**Task objective**
Here is the task for the records below: repeat exactly the lines from the one with "All structures and" to the one with "P27D beside target Met129.", both included, and nothing else.

# # # #

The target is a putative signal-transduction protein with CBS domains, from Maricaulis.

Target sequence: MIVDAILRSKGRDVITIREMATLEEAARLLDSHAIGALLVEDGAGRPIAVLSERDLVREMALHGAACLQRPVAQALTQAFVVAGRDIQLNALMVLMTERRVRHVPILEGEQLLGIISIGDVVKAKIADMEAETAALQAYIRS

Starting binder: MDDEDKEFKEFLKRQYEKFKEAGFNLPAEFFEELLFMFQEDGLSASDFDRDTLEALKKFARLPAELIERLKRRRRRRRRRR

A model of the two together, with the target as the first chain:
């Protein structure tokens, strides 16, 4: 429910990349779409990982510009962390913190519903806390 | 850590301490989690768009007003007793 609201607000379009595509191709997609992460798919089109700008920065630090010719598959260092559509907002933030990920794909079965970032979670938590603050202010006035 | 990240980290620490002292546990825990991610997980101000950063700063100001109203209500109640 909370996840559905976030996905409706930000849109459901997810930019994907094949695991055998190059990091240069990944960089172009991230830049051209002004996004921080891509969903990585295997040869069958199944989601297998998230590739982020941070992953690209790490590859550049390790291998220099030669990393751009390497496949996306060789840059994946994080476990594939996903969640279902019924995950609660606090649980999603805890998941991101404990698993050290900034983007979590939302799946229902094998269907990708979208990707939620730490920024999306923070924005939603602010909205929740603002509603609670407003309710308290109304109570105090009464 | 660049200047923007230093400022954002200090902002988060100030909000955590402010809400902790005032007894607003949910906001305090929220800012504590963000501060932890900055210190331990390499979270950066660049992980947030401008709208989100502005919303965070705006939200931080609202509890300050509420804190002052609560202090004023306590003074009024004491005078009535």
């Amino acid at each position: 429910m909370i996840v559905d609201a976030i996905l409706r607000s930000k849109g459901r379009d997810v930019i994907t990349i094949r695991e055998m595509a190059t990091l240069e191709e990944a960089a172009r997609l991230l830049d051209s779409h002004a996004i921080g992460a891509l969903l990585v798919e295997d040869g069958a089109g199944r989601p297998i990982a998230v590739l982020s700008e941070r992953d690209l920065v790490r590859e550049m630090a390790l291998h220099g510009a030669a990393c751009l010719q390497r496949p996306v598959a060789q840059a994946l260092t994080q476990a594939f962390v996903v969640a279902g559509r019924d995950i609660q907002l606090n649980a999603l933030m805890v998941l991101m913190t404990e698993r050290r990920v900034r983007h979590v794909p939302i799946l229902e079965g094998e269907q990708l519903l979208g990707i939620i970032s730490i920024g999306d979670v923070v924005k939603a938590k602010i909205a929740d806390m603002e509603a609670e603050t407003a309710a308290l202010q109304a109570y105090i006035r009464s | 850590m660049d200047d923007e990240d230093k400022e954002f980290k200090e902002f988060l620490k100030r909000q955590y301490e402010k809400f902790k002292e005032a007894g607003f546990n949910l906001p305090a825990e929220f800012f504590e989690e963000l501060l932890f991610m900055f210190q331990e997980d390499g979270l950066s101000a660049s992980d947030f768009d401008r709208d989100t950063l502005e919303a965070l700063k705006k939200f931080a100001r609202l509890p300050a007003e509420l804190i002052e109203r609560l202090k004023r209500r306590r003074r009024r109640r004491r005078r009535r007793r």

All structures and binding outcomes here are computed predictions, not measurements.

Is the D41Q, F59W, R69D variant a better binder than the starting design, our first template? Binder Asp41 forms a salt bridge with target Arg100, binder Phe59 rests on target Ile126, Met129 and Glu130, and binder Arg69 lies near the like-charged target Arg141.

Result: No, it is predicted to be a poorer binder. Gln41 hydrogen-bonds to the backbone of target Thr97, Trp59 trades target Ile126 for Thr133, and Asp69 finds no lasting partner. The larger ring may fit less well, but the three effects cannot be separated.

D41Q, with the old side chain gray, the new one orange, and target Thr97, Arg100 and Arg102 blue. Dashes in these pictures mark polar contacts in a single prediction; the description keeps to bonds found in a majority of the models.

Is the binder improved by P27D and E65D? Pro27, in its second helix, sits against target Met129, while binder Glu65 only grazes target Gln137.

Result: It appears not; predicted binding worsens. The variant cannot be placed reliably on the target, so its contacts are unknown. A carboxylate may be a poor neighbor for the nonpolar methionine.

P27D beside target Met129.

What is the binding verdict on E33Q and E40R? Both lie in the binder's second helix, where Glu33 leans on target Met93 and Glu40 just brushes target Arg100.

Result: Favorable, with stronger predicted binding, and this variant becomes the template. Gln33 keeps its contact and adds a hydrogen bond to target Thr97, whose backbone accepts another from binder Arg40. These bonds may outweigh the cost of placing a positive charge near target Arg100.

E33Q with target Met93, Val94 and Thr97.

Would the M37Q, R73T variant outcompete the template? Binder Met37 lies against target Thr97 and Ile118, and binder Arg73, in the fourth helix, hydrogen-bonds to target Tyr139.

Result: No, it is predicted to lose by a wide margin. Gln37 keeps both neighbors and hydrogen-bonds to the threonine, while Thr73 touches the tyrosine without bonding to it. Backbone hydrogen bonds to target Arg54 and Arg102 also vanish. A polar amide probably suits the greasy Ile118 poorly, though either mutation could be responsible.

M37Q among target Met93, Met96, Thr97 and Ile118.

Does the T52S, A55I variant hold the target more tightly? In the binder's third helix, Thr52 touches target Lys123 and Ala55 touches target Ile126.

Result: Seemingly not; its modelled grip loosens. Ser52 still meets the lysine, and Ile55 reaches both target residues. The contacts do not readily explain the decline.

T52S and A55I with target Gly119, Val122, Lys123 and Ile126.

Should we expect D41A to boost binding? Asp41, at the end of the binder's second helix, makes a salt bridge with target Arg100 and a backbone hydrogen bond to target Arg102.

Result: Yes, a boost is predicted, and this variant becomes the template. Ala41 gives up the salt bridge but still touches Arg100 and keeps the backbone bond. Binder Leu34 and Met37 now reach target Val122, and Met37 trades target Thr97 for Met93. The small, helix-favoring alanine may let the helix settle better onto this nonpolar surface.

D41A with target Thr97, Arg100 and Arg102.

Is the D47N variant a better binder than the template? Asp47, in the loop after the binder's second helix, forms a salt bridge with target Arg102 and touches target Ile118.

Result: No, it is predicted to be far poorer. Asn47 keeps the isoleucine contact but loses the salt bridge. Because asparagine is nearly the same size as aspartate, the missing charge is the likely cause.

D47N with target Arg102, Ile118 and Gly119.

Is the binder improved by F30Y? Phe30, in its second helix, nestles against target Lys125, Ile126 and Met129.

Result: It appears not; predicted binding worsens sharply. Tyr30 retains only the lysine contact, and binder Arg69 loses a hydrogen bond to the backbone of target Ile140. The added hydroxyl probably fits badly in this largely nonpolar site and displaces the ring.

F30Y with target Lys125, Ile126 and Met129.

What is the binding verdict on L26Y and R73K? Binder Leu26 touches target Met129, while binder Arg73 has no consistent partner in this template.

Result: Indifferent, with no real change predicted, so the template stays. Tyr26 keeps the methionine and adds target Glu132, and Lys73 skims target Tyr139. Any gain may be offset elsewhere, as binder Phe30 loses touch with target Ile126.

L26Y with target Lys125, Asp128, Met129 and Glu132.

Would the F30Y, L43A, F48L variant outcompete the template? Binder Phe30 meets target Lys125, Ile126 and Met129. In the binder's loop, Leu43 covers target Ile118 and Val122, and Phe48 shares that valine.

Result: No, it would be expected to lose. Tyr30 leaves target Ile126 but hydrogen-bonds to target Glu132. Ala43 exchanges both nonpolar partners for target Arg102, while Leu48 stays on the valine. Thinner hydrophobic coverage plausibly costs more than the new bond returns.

# # # #

**Result**
All structures and binding outcomes here are computed predictions, not measurements.

Is the D41Q, F59W, R69D variant a better binder than the starting design, our first template? Binder Asp41 forms a salt bridge with target Arg100, binder Phe59 rests on target Ile126, Met129 and Glu130, and binder Arg69 lies near the like-charged target Arg141.

Result: No, it is predicted to be a poorer binder. Gln41 hydrogen-bonds to the backbone of target Thr97, Trp59 trades target Ile126 for Thr133, and Asp69 finds no lasting partner. The larger ring may fit less well, but the three effects cannot be separated.

D41Q, with the old side chain gray, the new one orange, and target Thr97, Arg100 and Arg102 blue. Dashes in these pictures mark polar contacts in a single prediction; the description keeps to bonds found in a majority of the models.

Is the binder improved by P27D and E65D? Pro27, in its second helix, sits against target Met129, while binder Glu65 only grazes target Gln137.

Result: It appears not; predicted binding worsens. The variant cannot be placed reliably on the target, so its contacts are unknown. A carboxylate may be a poor neighbor for the nonpolar methionine.

P27D beside target Met129.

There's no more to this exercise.